Ristoranti: il calvario degli addetti ai lavori
Lo rendono chiaro i ristoratori: in molti non apriranno a pranzo. Il numero dei turisti langue e lo smatworking ha finito per trascinarsi via almeno 430mila impiegati pubblici. Vale a dire: sono più alte le spese che i guadagni. Senza parlare del fatto che rimane da saldare le utenze, comunque allacciate, provvedere gli affitti dei locali e pensare ai dipendenti. Già, i dipendenti.
Secondo la Confesercenti, almeno otto su dieci torneranno in cassa integrazione, senza alcuna garanzia del proprio posto di lavoro. Va ricordato, a tal proposito, che circa duemila addetti al settore devono ancora ritirare la cassa integrazione di marzo: la stragrande maggioranza, gli assegni di giugno. E che dire degli stagionali, per i quali, oltre lo stato di precarietà, si paventa il fantasma della mancanza di sussidi o bonus?
Numeri alla mano, il conto è drammatico. In tutto, stando ai dati della Cna di Roma, tra aziende artigiane, bar, locali e gelaterie, il DPCM coinvolge almeno 174mila imprese e quasi 408mila lavoratori. Uno stuolo di persone, che vive di commercio e turismo e che non comprende il senso di chiudere alle 18.00, per rimanere poi aperti la domenica.
STORIE DI CHEF…
“Noi siamo come comandanti di una nave e non possiamo mollare, ma come faccio? Riproporremo i rave party, dalle 5 di mattina a mezzogiorno: buon cibo e musica. Magari poi faranno un altro decreto. Grazie al Governo per questa nuova opportunità”. E’ un sarcasmo amaro, quello di Antonello Colonna, ambasciatore della cucina italiana nel mondo.
“Per ora non chiudo, ma mi devo mettere a tavolino, per capire la situazione. Potrei essere costretto a sospendere qualche attività. Spero che fra un po’ il Governo metta un cartello, con scritto che stiamo su Scherzi a parte”. Ha l’animo esacerbato, l’imprenditore: “L‘Italia non è solo fatta dalle piazze della movida. Tutte le migliaia di imprese a conduzione familiare, che rispettavano le misure anti-Covid, che fine faranno?“.
“Ci devono dare una rotta… Chiedo che il Governo coinvolga gli imprenditori perché la chiusura alle 18.00 non ha senso… nessuno ci ha interpellati“.
E’ evidentemente irritato, lo chef che, oltre ad essere stato insignito di una stella Michelin, tre cappelli Gambero Rosso e due Espresso, ha alle spalle numerose serie tv di successo.

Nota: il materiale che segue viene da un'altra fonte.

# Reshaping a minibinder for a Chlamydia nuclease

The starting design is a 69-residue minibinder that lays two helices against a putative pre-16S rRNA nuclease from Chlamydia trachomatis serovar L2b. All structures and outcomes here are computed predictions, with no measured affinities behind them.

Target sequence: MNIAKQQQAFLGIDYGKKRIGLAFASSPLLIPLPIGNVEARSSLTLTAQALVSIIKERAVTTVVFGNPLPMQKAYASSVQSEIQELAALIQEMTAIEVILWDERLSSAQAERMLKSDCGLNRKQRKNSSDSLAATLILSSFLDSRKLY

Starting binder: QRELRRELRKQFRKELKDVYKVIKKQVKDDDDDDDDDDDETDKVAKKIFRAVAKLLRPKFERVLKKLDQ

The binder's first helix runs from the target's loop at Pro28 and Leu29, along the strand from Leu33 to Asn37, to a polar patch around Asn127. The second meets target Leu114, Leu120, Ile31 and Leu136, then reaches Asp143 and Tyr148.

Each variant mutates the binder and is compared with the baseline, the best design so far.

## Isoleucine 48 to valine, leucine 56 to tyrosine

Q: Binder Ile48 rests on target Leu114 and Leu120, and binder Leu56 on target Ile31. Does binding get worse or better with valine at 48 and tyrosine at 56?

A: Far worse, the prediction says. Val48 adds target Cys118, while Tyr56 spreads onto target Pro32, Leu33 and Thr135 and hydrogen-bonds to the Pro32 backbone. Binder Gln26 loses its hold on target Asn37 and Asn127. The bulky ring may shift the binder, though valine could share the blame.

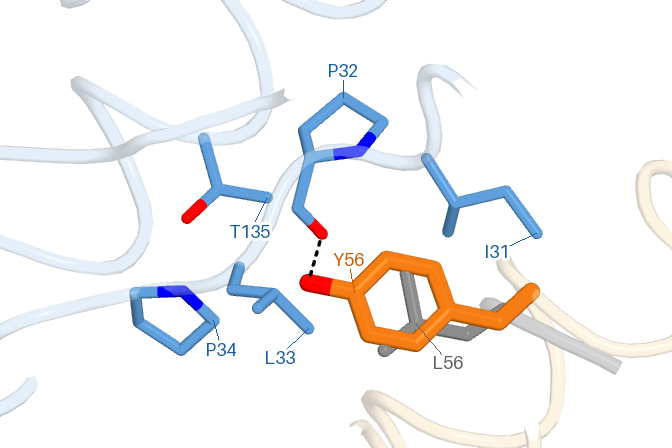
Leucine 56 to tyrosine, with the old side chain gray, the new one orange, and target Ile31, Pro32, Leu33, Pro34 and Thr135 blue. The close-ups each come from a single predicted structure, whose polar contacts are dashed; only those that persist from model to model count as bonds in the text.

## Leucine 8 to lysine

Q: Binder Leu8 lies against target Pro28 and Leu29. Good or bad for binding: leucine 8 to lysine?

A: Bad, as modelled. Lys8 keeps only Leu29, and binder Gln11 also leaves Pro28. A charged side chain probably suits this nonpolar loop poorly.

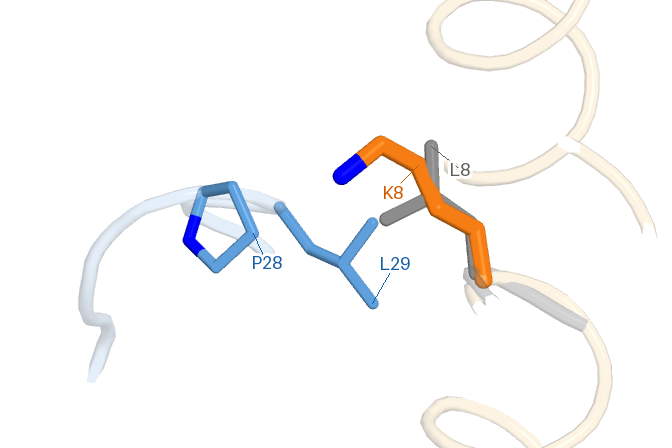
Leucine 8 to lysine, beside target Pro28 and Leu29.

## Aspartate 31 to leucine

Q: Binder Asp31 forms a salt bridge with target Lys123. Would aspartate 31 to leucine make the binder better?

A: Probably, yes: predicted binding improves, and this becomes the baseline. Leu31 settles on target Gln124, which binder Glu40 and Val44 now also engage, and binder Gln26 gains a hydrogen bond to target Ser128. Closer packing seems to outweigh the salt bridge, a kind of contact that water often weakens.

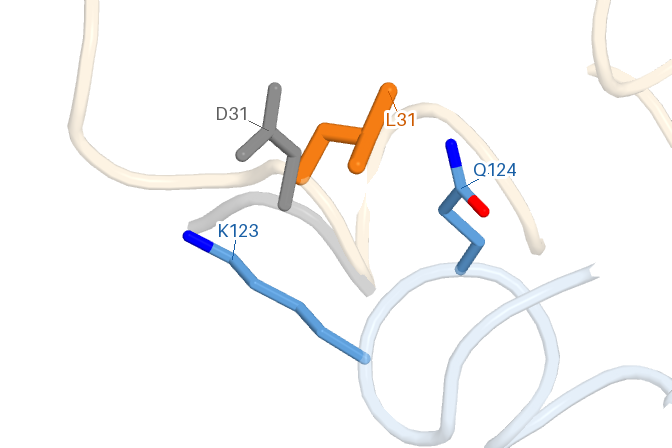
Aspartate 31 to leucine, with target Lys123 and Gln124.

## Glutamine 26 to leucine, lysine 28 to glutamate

Ha cucinato per la Nazionale, per la regina Elisabetta e i suoi locali a Labico e a Roma sono rinomati perfino Oltreoceano. Così la sua voce – una fra tante – emerge dal coro dei 47.550 operatori che, secondo le associazioni di categoria, chiuderanno. Il destino è già tracciato.
…E DI IMPRENDITORI
Ma di realtà coinvolte in questa debacle ne esistono di infinite. E’ il caso, ad esempio, de La Locanda dei Girasoli.

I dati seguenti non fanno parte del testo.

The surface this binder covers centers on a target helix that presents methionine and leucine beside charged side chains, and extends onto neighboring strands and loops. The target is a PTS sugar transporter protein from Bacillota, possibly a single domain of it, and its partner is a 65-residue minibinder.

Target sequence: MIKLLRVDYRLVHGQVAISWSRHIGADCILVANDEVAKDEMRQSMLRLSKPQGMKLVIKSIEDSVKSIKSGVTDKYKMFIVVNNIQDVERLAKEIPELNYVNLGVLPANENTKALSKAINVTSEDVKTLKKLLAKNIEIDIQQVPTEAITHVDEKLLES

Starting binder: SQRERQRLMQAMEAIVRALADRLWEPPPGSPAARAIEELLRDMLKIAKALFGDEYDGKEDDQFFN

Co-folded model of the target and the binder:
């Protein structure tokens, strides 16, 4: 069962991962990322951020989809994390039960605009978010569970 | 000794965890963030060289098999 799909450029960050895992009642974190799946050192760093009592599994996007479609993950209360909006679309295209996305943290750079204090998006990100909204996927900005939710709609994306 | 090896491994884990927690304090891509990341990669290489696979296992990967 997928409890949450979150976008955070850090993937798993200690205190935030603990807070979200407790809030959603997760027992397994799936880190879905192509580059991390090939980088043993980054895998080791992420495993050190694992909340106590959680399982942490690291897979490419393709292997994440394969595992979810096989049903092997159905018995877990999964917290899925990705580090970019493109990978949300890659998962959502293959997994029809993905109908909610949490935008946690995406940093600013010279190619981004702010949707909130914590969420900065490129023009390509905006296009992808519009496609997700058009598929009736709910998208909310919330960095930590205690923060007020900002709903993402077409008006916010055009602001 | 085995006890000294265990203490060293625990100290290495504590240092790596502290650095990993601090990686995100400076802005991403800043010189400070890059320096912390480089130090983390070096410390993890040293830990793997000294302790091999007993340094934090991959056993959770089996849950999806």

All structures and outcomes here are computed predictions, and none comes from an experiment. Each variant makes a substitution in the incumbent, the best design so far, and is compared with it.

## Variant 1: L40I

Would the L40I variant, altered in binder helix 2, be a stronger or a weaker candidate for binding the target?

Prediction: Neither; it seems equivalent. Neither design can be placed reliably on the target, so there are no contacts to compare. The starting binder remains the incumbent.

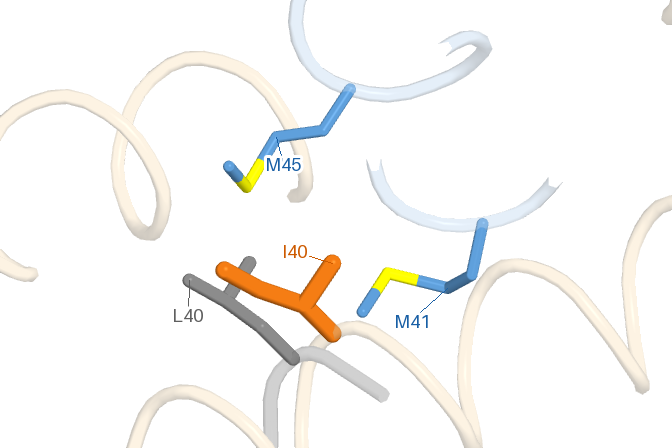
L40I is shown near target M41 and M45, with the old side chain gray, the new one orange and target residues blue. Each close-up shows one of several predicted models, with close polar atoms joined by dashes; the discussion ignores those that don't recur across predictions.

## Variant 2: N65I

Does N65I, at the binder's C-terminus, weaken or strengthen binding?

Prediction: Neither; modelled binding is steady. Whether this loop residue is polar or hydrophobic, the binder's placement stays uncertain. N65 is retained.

“Il nuovo Dpcm è stato per noi il colpo finale. Dopo un’annata andata avanti a singhiozzo, chiudiamo i battenti“. Un sogno iniziato 20 anni fa, con l’obiettivo di promuovere l’inserimento lavorativo di persone con sindrome di down e disabilità intellettiva, spezzato, ora, bruscamente. Dopo battaglie, petizioni, sacrifici… la saracinesca si abbassa.
“I fatturati erano troppo bassi“, spiega Enzo Rimicci, a capo dell’attività. “I clienti affezionati, un po’ intimoriti dal virus, ma anche dal diffuso allarmismo, hanno evitato di venirci trovare“. E dire, aggiunge, che “ci siamo muniti di termometro, mascherine, gel disinfettante e di tutti i dispositivi richiesti. Eppure, la crisi economica ha incalzato, giorno dopo giorno“. Tutto inutile, il decreto ha inferto il colpo di grazia: “Noi apriamo solo la sera… ha significato una morte annunciata“.
Appare, dunque, chiaro come il bonus da 600 euro non possa più essere sufficiente. Serve, secondo quanto afferma il sindacato Uil, la proroga del blocco dei licenziamenti e misure economiche di indennizzi strutturali. Infine, aprire un tavolo delle trattative, per gestire le emergenze e per il piano di ripartenza dal Mes. Intanto, chi rappresenta le piccole e medie imprese chiede una norma per abbassare gli affitti e avviare la “pace fiscale”; il taglio, cioè, totale o parziale dei debiti.
“Il livello di allarme è altissimo“, si denuncia. E l’appello è unanime: “La tensione sociale rischia di salire a livelli preoccupanti“.